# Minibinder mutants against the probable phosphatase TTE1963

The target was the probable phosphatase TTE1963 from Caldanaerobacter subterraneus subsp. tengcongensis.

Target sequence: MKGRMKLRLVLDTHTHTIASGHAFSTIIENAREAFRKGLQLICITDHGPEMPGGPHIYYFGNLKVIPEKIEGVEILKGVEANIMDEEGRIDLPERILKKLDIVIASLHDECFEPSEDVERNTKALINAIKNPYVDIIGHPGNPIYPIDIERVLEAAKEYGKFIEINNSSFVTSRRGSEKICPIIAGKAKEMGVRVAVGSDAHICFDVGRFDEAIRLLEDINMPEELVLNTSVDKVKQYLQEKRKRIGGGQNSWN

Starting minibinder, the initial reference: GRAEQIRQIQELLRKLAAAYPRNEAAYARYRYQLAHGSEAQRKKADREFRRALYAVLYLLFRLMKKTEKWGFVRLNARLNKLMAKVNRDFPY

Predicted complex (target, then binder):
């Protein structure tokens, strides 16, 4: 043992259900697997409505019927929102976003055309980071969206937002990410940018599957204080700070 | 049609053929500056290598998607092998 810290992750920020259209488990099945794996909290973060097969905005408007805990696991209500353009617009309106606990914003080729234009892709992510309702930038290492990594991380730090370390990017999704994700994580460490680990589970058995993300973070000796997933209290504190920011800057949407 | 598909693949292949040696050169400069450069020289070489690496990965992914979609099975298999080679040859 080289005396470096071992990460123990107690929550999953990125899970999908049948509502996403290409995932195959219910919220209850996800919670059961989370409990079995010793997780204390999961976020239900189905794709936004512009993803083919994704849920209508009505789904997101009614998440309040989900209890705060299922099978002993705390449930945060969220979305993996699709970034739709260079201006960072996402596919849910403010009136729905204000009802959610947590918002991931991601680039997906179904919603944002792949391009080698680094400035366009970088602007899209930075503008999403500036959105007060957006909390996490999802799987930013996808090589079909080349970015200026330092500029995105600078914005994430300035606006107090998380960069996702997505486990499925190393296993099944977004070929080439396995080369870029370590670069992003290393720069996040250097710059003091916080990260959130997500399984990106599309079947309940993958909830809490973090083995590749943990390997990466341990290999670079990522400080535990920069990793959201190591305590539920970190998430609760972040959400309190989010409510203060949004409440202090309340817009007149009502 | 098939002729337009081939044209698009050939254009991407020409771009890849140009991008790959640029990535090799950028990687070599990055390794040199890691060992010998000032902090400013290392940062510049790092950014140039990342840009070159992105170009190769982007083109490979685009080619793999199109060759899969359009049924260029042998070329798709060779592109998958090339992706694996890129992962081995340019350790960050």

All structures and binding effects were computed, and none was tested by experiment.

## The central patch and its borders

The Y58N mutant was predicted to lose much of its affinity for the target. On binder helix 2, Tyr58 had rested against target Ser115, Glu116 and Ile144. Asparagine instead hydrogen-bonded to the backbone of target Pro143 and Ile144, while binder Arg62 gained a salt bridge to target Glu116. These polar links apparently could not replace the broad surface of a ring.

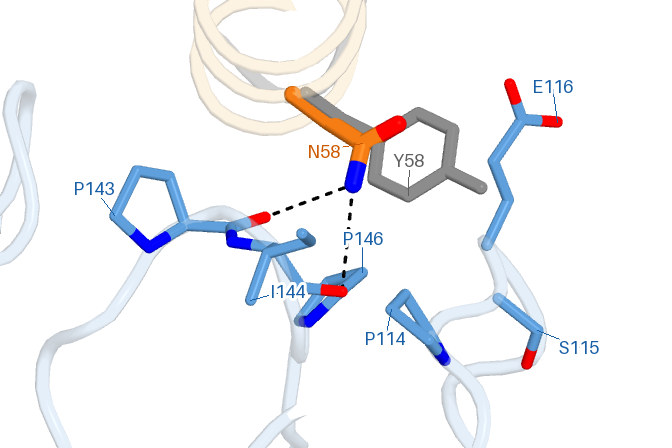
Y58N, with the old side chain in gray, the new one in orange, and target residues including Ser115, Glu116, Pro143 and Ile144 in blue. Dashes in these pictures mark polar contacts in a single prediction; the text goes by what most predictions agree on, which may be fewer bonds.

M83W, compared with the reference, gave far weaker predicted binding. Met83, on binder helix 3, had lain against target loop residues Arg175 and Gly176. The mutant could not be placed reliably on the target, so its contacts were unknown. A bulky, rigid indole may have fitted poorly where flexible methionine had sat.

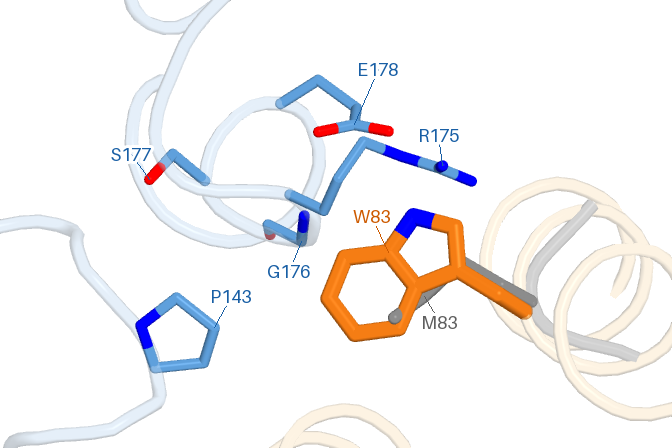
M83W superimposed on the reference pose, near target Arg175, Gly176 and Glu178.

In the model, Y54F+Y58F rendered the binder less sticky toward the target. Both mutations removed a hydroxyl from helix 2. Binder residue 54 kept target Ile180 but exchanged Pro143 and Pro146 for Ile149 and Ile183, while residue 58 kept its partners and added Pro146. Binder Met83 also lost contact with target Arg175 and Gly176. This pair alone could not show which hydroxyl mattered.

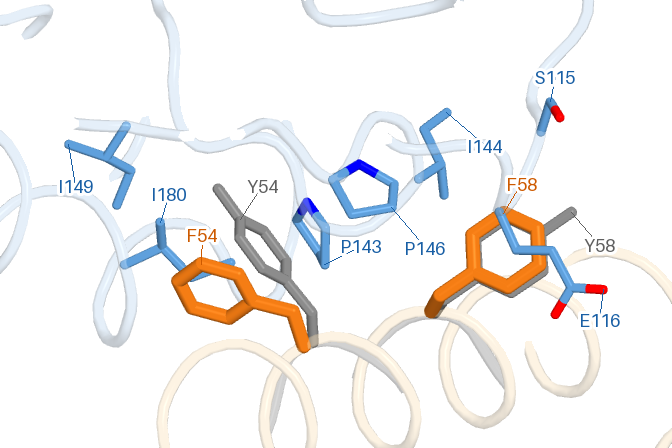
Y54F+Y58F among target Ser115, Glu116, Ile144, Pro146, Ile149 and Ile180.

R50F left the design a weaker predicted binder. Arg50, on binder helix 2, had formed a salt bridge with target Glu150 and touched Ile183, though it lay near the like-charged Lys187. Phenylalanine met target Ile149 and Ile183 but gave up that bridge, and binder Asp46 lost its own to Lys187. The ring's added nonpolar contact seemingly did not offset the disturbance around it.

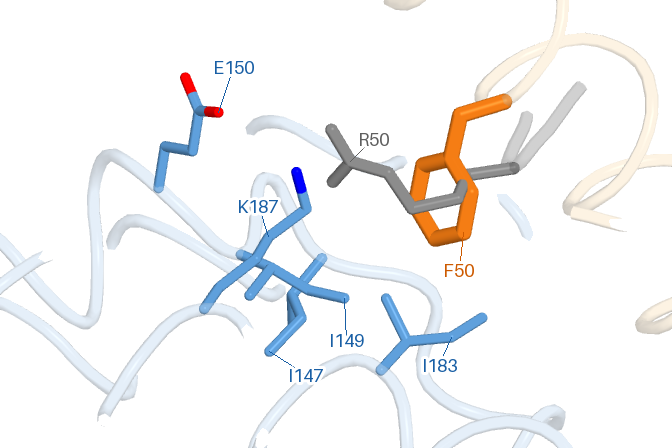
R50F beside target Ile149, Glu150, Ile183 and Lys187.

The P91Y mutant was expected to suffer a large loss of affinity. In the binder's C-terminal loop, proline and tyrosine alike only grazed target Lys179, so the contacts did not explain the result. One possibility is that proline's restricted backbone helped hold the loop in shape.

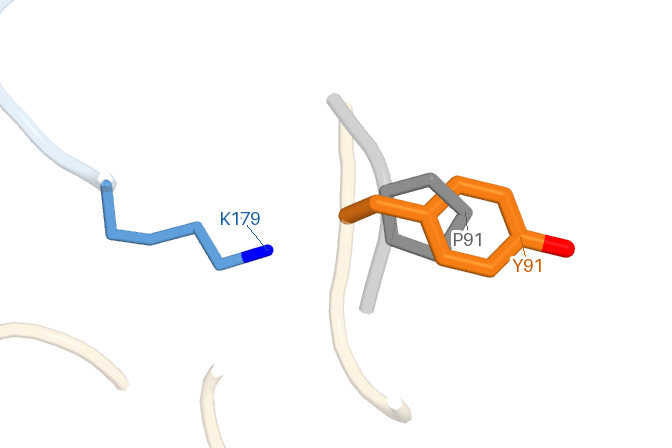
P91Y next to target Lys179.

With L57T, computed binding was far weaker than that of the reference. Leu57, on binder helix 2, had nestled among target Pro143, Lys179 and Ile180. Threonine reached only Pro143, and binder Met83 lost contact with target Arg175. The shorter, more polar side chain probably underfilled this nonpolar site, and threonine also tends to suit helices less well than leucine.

◆ ◆ ◆

EXERCISE OBJECTIVE: Find the lines above with the word "residues". Copy them out.

EXERCISE RESPONSE:
Y58N, with the old side chain in gray, the new one in orange, and target residues including Ser115, Glu116, Pro143 and Ile144 in blue. Dashes in these pictures mark polar contacts in a single prediction; the text goes by what most predictions agree on, which may be fewer bonds.
M83W, compared with the reference, gave far weaker predicted binding. Met83, on binder helix 3, had lain against target loop residues Arg175 and Gly176. The mutant could not be placed reliably on the target, so its contacts were unknown. A bulky, rigid indole may have fitted poorly where flexible methionine had sat.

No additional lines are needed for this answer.